Cottle was hearing rumblings from the crew…some were anxious for the last vectors to be plotted around the interference, remembering the feel of dirt under their feet and longing for it again. These tended to be crew and civilians who had visited once or twice to New Caprica's surface, returning to the safety of space instead of trying their hand at settlement.

Others of the fleet were quieter, and those were the ones who came to sick bay alone, eyes down, reporting nightmares and cold sweats, old injuries flaring up and acting like they didn't know the cause. These were the ones who wouldn't feel safe until they were all the way back up into the black, as far from planet dirt as they could get.

Tigh was driving him crazy as well, knowing something was up and unwilling to stay sober long enough to even try to put the pieces together. He'd come in when he'd struck out again with Lee and Mr. Gaeta; flask sticking out of a grimy uniform pocket, eye patch askew and greasy, his one good eye red-rimmed and bloodshot. Cottle suspected that Tigh would fortify himself before these forays into sick bay with a few shots done with a wild-eyed drunken Starbuck. Apparently there wasn't enough alcohol on board to get her to the point of coming with Tigh to ask about the Old Man, or maybe she had sensed that Tigh needed to come alone to ask his need-filled questions.

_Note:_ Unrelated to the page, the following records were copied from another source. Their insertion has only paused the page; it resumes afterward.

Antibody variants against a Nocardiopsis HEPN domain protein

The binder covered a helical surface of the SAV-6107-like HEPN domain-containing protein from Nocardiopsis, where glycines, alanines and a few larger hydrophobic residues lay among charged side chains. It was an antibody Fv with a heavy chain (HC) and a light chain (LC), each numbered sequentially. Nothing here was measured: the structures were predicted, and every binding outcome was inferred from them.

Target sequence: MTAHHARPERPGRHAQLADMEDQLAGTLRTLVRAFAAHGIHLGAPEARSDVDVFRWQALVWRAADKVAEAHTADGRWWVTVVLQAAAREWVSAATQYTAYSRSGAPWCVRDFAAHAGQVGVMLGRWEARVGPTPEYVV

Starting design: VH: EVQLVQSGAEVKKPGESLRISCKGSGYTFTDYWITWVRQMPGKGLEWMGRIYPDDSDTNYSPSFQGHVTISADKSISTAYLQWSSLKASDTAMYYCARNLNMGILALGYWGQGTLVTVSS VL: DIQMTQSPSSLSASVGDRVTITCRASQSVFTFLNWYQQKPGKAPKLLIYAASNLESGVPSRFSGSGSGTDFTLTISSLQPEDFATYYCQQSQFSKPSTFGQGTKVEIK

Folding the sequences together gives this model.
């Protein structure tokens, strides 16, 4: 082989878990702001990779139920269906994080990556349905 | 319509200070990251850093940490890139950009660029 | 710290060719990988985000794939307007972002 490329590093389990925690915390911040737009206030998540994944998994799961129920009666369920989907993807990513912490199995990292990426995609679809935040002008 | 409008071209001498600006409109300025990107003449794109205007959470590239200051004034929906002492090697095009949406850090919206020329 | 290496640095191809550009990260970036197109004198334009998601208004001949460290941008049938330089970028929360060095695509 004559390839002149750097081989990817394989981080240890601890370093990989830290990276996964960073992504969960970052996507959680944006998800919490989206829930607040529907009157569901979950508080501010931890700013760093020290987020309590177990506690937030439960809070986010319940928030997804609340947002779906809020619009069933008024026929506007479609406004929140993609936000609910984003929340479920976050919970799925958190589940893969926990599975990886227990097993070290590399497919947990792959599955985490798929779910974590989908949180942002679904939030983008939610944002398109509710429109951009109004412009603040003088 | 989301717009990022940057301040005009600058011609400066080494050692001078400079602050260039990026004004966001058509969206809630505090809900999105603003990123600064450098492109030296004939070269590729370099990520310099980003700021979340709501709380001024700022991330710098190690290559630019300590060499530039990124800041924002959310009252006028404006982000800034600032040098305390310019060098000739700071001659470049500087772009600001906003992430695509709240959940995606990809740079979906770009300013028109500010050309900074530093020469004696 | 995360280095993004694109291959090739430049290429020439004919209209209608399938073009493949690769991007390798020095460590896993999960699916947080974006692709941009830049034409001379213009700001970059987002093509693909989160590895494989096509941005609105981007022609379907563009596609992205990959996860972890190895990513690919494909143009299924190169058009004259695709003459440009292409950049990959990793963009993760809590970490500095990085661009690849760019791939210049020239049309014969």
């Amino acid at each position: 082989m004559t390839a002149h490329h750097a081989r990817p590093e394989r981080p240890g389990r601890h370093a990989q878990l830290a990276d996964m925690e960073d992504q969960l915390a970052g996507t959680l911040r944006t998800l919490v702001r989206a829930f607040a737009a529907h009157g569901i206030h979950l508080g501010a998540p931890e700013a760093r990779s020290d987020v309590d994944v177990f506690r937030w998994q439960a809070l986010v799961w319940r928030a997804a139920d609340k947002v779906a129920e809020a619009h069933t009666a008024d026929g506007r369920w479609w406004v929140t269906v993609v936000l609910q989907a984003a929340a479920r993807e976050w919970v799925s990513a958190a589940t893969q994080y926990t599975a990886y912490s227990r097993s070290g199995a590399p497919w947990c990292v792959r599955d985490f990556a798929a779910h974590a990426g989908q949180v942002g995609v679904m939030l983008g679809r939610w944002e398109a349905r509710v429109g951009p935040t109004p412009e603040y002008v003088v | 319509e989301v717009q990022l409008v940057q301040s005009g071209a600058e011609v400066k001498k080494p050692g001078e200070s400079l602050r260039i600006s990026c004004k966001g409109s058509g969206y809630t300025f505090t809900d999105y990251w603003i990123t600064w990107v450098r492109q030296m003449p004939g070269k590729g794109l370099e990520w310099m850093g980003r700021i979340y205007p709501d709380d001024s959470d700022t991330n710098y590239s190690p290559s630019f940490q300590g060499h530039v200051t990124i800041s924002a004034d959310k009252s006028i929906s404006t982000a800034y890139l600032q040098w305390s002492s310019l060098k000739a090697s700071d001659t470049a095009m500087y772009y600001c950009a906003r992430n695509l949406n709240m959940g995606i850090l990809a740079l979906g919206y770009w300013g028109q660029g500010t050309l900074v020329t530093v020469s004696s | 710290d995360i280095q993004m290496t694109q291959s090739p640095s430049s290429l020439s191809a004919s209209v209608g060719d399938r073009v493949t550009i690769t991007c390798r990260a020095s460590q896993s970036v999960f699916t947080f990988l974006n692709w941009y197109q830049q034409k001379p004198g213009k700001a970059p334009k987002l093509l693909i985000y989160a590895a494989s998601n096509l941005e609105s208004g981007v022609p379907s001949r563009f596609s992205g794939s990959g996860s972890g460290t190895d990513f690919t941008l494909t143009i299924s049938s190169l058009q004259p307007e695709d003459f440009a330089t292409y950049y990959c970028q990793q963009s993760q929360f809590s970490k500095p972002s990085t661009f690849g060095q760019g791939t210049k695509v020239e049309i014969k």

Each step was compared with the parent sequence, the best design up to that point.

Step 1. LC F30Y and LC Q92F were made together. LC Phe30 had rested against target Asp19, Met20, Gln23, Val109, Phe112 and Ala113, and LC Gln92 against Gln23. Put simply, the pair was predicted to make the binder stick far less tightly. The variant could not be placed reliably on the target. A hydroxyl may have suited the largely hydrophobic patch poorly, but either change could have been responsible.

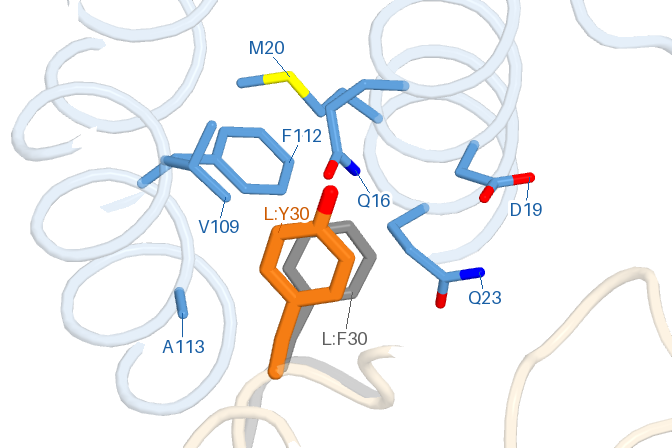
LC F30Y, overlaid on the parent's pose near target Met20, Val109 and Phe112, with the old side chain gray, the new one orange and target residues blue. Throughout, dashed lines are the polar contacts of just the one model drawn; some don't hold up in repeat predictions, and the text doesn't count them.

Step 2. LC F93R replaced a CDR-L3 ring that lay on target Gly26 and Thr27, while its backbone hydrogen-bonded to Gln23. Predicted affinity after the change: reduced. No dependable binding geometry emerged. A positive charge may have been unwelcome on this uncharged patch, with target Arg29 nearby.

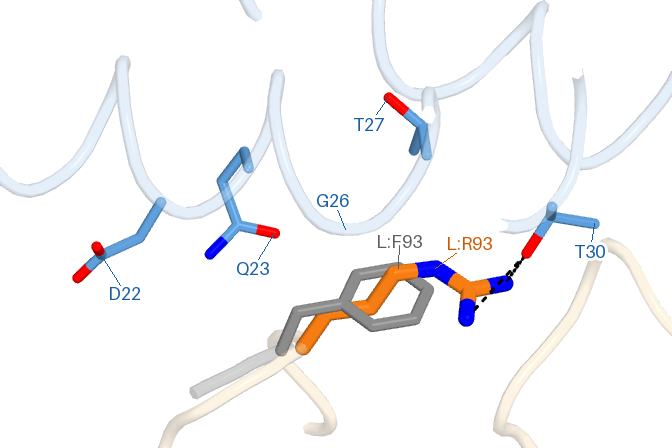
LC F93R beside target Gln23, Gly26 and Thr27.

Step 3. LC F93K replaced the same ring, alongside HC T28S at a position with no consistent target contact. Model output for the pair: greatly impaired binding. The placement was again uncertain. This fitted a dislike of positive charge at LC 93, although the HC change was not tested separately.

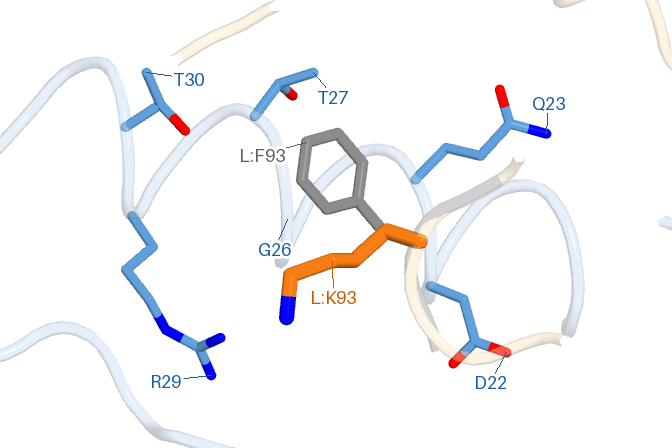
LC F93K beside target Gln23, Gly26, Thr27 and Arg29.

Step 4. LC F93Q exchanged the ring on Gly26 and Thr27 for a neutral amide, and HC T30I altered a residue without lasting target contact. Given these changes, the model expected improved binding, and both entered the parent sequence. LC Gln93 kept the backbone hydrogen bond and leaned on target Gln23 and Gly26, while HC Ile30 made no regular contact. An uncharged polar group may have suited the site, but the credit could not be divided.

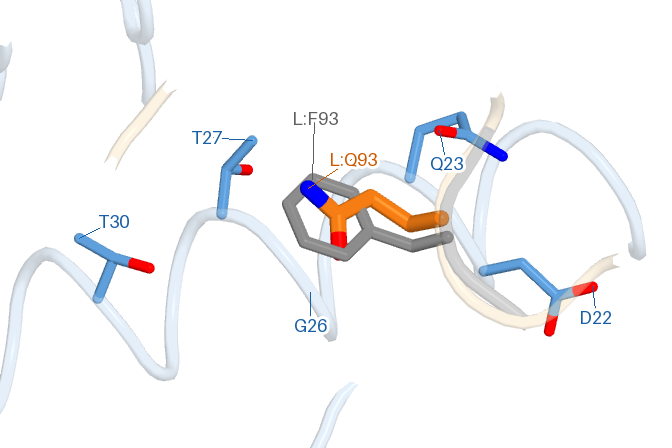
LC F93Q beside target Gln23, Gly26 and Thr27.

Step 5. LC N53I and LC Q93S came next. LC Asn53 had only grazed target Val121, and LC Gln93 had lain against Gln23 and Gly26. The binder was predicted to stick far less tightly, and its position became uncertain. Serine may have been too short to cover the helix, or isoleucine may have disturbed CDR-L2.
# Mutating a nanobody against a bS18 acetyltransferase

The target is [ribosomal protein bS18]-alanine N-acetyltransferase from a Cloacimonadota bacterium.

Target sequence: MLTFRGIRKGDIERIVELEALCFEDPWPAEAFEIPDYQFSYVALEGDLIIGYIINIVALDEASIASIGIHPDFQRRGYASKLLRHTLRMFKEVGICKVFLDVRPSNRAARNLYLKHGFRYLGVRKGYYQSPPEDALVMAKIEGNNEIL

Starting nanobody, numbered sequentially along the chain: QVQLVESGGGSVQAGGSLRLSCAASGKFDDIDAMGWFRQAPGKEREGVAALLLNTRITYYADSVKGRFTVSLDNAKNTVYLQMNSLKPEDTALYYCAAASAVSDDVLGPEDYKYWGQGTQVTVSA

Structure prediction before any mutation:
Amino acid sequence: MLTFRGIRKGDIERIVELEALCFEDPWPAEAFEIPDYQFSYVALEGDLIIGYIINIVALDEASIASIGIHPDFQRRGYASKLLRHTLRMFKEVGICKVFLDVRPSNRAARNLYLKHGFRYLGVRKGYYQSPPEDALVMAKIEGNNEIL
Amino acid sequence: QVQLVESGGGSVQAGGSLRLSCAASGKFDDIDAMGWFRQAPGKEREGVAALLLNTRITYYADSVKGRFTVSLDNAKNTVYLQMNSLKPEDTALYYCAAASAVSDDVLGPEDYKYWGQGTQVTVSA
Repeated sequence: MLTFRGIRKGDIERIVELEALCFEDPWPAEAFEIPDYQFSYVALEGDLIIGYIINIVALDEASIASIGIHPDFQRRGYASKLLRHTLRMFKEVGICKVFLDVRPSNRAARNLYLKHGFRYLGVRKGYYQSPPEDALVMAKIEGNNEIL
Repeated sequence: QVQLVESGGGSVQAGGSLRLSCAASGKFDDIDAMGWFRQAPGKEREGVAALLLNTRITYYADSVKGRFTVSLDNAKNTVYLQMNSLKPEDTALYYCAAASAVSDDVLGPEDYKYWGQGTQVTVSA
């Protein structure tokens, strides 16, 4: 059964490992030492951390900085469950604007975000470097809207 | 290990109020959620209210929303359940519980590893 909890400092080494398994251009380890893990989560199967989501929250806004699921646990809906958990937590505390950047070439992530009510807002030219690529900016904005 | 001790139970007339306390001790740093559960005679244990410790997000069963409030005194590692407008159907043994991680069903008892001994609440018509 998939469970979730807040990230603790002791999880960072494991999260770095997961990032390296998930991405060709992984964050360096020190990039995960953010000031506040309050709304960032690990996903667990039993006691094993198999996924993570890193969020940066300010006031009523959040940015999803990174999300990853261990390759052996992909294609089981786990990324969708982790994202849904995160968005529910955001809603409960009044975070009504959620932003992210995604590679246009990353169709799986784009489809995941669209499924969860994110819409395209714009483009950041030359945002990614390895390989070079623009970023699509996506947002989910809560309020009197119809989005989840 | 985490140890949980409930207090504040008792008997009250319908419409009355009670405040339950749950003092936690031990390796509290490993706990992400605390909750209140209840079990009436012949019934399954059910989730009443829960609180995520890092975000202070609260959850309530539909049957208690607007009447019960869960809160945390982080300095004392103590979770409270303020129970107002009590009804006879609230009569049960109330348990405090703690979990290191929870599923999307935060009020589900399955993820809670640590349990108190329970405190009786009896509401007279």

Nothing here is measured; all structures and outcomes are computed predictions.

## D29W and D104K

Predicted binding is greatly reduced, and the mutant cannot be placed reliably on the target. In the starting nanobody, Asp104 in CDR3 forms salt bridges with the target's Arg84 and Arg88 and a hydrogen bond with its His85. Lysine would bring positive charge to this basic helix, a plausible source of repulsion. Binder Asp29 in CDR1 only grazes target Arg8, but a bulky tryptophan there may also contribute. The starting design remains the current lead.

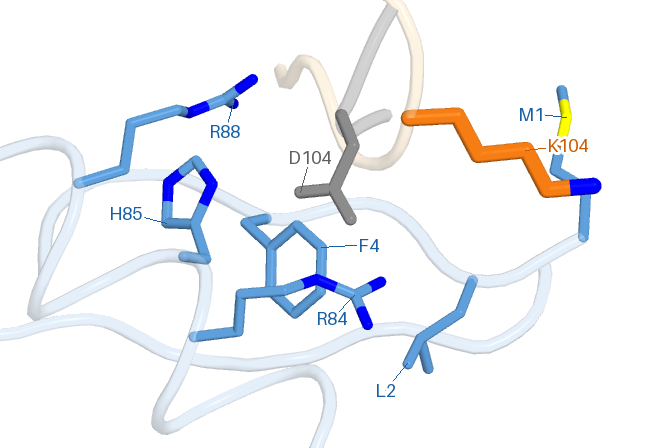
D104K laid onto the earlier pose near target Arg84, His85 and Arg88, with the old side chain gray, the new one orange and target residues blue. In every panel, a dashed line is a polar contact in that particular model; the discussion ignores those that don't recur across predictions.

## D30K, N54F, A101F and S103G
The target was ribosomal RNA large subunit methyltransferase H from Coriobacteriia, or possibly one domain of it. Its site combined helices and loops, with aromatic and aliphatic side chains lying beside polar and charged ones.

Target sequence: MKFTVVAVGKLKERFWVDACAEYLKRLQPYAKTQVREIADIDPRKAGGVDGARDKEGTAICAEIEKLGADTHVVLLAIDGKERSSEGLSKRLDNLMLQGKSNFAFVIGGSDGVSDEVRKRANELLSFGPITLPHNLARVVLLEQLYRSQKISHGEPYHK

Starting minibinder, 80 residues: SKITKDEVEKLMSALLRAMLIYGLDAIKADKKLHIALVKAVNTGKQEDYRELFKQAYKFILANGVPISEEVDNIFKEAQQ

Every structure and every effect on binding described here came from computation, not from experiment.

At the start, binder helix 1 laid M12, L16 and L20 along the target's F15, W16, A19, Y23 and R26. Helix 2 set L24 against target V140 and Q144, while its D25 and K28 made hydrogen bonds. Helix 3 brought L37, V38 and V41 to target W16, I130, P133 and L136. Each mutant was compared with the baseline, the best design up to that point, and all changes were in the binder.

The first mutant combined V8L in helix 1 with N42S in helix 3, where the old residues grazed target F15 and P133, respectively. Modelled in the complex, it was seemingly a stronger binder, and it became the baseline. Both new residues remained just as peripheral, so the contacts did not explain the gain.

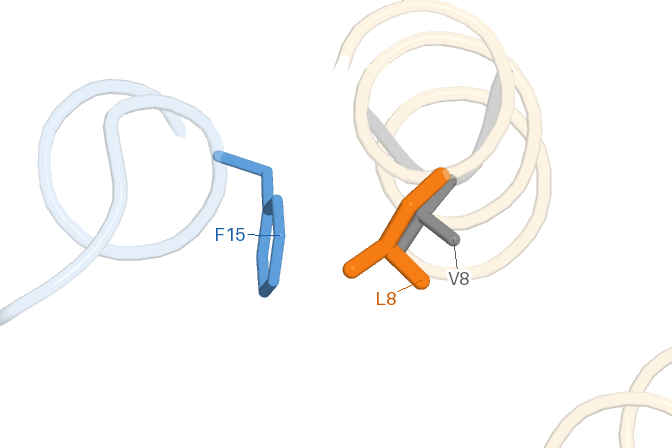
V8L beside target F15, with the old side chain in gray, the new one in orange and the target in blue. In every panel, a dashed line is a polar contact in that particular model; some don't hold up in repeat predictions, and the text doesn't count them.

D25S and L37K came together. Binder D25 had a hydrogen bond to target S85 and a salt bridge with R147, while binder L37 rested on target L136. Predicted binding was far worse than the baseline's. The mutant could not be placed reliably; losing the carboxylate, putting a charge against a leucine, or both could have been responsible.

"You'd tell me if you knew something, wouldn't you, Doc? If they found…remains down there, hell, I can see needing to keep it from the rank and file for now, but"—he'd turned his patched eye towards Cottle then, his other eye starting to glisten. "He's my best friend," he'd growled. "You'd tell me, right? Wouldn't keep something like that a frakkin' secret from me?"

He'd assured Tigh that Cottle would tell him if he learned Bill was dead (Laura, too, although Saul had been less vehement about her), and tried to tell himself that wasn't a lie. There were times when he almost resented the distance between Tigh and Lee that kept Tigh from making these desperate inquiries from Bill's own son.

Grumbling, he lit another cigarette. Probably just as well, he thought. Lee had enough on his plate without being wet-nurse to a terrified, bitter alcoholic. He hoped the fallout, when it came (and fallout over these kinds of things always came around, one way or another) wouldn't be disastrous. A man could still hope.

Cottle slipped the recon shots Lee had brought him out of their sealed folder. Nice-looking planet, he thought. Reminds me of Old Caprica.He readied the petri dishes, vials and reagents, arranging them on his lab table again as he waited for the first team to arrive.